The busy dialogue between present and past, a traditional strength of classic productions at the Court, gets a little garbled in the way Stafford-Clark treats the crisis in the kingdom that follows the sudden removal of central authority. Painful thoughts of current atrocities in what was Yugoslavia are stirred, in the final act, by the cowed refugees hurrying with all their worldly goods bundled into supermarket trolleys, by the artillery fire, and by the roundings up (the Fool ends up being pushed offstage by a rifle- toting thug). But these tremors of contemporaneity are sounded at the expense of the Edwardian context and aren't easy to defend against cynics who will say they represent radical chic rather than a radical new look at the play's political horrors.

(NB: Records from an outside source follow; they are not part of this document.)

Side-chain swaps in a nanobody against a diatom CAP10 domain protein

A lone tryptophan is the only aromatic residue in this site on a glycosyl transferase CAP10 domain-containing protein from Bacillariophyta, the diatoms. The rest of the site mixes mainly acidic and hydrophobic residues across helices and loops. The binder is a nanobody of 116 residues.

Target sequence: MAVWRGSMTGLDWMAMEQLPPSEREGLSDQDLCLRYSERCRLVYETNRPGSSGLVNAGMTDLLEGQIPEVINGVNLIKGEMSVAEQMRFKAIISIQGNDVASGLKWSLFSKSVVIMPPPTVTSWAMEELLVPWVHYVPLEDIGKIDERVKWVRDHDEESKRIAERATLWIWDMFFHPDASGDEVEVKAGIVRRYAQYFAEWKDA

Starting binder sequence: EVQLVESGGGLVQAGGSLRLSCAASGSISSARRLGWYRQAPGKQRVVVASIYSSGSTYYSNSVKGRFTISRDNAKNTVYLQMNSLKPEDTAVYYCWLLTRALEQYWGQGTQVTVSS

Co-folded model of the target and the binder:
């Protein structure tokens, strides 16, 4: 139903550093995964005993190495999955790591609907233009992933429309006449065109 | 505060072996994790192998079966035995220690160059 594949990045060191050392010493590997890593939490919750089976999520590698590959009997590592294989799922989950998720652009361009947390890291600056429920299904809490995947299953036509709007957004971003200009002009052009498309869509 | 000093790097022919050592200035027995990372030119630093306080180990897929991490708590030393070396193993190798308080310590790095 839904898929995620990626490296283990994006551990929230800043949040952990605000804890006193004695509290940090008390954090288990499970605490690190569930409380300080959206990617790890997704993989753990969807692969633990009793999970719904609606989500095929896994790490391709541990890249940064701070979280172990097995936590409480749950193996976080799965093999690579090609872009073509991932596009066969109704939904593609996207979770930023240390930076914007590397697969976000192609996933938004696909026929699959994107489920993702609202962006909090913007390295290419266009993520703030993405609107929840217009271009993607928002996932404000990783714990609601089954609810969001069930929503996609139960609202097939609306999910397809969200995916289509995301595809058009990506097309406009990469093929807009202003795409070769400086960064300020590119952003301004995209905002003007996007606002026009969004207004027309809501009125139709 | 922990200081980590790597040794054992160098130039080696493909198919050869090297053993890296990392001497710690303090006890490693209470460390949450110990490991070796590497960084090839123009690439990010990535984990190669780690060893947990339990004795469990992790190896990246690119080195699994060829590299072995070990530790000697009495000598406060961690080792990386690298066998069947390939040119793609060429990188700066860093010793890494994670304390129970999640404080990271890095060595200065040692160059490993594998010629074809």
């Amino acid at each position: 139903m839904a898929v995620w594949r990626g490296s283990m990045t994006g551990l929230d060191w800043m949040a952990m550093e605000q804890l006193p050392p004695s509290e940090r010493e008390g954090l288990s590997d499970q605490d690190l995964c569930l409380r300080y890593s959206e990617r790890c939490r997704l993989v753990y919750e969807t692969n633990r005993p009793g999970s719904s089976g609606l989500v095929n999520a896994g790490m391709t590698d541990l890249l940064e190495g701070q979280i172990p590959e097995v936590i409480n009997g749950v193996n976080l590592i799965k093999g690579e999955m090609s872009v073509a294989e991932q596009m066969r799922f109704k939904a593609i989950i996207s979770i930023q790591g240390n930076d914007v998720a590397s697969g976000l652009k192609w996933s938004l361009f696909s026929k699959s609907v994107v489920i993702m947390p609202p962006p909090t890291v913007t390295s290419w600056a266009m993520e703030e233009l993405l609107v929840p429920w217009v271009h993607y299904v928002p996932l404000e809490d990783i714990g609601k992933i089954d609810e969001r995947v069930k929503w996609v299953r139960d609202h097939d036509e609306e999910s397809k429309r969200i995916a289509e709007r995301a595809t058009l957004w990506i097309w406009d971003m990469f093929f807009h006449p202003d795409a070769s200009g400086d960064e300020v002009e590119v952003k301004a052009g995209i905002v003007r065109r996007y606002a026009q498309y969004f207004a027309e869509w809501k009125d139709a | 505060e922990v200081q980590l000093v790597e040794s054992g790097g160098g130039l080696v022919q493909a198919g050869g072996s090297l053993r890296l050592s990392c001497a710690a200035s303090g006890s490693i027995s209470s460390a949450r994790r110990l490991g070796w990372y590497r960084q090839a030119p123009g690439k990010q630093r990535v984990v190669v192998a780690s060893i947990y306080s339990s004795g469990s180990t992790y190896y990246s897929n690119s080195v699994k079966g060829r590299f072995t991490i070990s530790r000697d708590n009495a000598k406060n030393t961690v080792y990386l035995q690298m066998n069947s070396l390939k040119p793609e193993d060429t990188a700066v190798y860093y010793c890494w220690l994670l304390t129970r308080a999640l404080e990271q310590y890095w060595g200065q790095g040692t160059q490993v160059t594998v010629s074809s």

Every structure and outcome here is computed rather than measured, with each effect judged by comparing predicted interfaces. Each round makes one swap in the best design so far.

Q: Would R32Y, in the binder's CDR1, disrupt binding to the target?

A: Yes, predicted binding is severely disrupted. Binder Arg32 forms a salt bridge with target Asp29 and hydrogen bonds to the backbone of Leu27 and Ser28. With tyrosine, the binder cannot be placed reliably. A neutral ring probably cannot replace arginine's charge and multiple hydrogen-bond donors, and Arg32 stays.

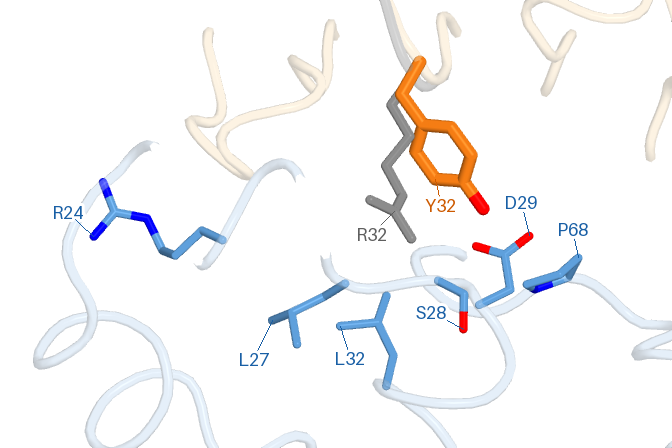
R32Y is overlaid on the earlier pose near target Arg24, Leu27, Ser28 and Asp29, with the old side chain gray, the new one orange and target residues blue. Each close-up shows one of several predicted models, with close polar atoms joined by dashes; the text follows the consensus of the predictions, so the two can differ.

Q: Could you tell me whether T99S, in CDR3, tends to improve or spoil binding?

A strapping, middle-aged man who looks to have the constitution of an ox, Tom Wilkinson was never going to convince you he was an infirm octogenarian. Some of the extremities of the role are, consequently, beyond his reach. Within a slightly constricted range, though, he is very impressive, especially in the hushed fervour with which he gives voice to a late-flowering recognition of social injustice. The smaller roles are, in certain cases, badly undercast and the Edmund fails to compel; Hugh Ross and Iain Glen are powerfully affecting, however, as Gloucester and Edgar. This is a thought-provoking, brave, and patchy account of a daunting work, as you might expect from an excellent director and Shakespeare novice. When he leaves his Sloane Square kingdom, will Stafford-Clark 'unburthen'd crawl' to the RSC? They should roll out the red carpet for him.

King Lear continues at the Royal Court until March 6 (Box-office 071-730 1745).